選挙介入については当時韓国で共産主義者のレッテルを貼られていた金大中を韓国与党が負けさせるために金正日と結託しようとしてたものであるがここは我々日本とも地続きの話に感じられた。事あるごとに右派連中がしょっちゅう中韓北への敵対心を煽るのを目にしてきた。本来命令には絶対でないといけないパクが命令に逆らってこのペテンを拒絶したように、敵とか味方とかどこどこの国とか主義だとか分かりやすい色分けでなく自分の頭で判断する事を観客に求めたように思う。そういう意味では分断極まる今の時代に作られる映画としてはとても正しく、最後の再会は朝鮮半島の融和だけを祈ったものではなく世界の分断に対して向けられたものとも感じられた。

出演者は皆とても上手いが、一番印象に残ったのは嫌な軍人チョンのチュ・ジフン。

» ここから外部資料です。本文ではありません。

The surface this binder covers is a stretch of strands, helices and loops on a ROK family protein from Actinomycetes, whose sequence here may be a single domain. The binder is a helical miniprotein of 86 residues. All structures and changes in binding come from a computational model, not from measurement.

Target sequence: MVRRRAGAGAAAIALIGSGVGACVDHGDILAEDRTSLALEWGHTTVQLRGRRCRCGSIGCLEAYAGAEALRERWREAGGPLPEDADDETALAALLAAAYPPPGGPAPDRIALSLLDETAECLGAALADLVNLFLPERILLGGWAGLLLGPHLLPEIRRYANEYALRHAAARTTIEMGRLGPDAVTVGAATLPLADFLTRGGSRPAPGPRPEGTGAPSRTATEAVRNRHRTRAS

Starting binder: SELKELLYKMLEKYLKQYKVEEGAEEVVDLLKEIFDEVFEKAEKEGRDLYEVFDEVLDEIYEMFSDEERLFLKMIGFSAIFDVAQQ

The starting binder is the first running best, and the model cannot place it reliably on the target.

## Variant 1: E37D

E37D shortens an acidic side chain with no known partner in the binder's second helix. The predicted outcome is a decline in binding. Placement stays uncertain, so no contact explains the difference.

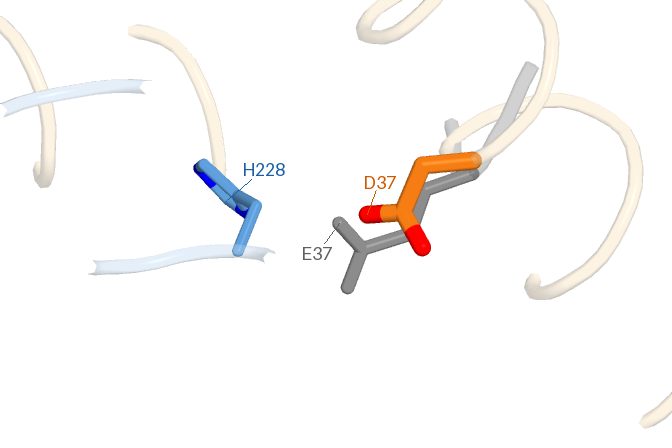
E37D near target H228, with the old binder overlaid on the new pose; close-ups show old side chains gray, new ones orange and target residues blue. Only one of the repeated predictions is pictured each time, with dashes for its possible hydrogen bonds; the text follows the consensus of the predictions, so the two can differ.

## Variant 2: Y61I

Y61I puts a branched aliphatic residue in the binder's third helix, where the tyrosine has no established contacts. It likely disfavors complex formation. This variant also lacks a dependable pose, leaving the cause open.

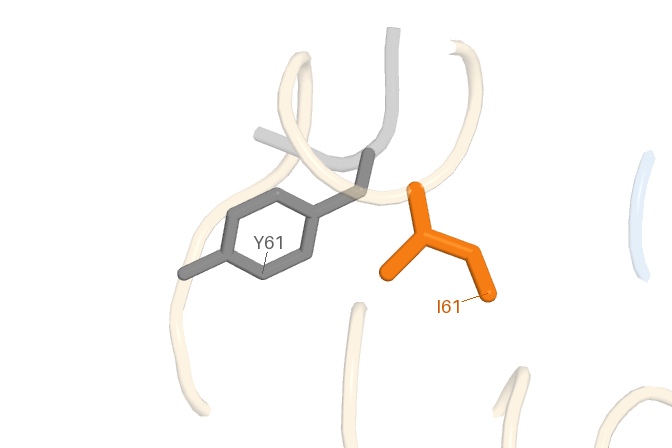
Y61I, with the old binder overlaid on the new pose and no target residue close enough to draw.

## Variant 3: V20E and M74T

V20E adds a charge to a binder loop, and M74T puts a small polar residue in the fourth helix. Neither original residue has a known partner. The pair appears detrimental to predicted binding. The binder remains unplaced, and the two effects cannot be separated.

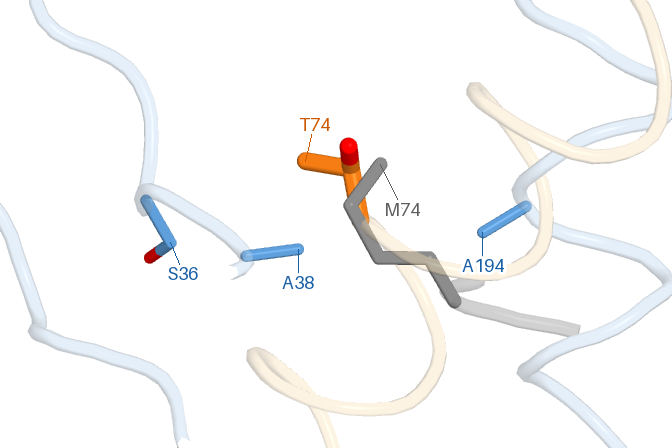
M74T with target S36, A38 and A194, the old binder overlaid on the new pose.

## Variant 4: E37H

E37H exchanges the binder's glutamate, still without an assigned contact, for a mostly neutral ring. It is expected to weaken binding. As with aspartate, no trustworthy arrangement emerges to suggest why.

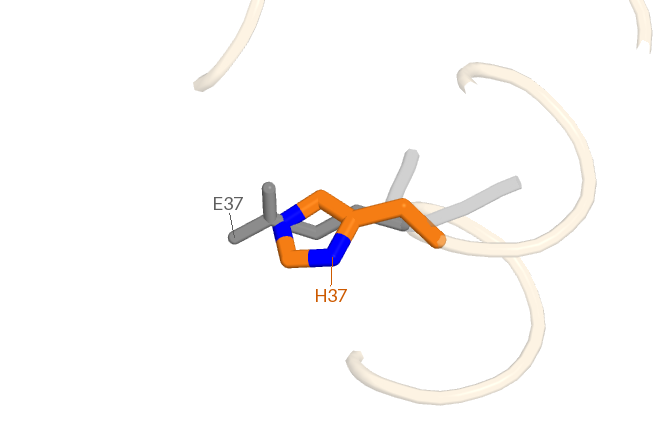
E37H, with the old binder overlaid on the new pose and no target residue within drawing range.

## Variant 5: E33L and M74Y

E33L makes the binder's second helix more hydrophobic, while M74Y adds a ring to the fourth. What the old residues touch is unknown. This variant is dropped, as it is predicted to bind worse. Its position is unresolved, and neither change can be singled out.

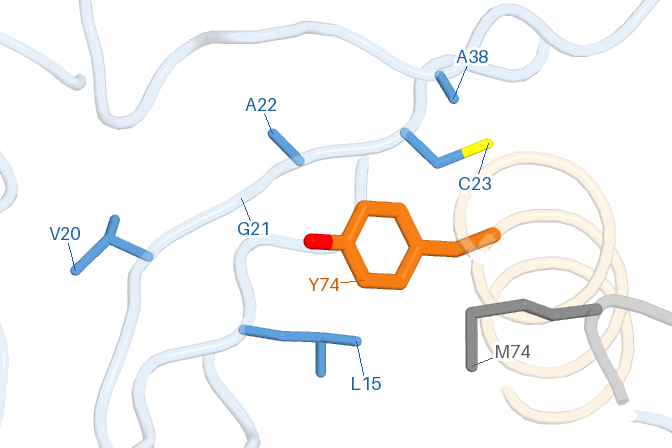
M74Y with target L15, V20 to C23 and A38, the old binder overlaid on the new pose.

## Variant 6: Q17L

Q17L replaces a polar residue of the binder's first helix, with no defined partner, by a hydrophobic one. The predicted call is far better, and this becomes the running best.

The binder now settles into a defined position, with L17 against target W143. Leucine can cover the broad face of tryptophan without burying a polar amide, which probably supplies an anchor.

表情の微妙な演技も良くて一挙一動から目を離せない。そうかゾンビドラマ『キングダム』の世子の人か。あとはキム課長のキム・ホンパ。この人は『マルモイ』やマ・ドンソクの邦題を言ってはいけない詐欺師ドラマ『38師機動隊』の悪役パン社長などで結構見かけてて今では一目見ただけで分かる。しかし相変わらず韓国映画の名前と顔はなかなか一致しない。ドラマなら流石に途中で覚えるが映画はまだまだで、特に本作のように内容が難しいと二重に苦労する。何度も10秒巻き戻しを駆使しながら見進めていた。こういう映画は家でしか見れそうにない。